About this exercise
Go through the records and count the lines where the string "candidate" occurs. Reply with the number only.

(Saved entries)
---------------

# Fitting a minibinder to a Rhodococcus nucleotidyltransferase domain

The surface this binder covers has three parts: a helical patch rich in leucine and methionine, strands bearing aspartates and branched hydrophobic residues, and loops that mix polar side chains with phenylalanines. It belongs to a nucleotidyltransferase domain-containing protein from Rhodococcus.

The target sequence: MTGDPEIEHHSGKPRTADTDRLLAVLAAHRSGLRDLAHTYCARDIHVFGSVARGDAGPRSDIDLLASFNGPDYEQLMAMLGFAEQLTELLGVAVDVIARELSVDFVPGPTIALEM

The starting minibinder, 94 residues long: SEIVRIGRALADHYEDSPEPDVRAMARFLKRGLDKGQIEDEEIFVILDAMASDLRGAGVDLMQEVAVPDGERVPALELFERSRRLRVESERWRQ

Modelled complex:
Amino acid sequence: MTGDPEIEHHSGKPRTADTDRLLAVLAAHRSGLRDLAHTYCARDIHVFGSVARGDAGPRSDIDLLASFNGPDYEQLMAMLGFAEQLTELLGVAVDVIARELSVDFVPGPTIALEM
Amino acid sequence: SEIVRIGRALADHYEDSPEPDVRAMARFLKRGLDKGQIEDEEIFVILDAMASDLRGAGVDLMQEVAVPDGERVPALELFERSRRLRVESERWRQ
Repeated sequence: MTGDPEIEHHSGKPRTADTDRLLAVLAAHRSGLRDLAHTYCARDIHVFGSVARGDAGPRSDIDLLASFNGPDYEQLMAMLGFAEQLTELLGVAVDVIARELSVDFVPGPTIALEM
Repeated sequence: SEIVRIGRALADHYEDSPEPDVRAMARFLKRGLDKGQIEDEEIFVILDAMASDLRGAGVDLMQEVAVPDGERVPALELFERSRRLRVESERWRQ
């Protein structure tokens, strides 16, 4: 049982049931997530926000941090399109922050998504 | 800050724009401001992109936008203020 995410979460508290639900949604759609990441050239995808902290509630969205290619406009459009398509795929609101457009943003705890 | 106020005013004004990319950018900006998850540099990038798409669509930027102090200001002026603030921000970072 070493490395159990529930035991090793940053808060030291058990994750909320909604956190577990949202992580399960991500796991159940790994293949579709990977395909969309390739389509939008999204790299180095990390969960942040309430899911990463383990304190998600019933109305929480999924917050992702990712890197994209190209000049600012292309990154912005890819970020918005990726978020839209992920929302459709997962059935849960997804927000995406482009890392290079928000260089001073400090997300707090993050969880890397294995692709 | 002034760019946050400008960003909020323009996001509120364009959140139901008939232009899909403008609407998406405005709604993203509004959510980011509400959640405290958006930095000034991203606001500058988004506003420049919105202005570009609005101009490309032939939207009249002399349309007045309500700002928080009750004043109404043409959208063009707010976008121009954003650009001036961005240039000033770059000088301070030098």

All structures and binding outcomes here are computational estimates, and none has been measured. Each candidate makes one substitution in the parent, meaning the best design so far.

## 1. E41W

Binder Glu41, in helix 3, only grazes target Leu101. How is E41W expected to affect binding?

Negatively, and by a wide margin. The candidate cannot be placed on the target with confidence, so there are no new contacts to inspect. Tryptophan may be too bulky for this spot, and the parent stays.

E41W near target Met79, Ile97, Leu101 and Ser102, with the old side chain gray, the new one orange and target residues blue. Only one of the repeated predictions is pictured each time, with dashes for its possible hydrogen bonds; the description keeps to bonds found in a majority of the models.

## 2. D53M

---------------

Solution to the problem
2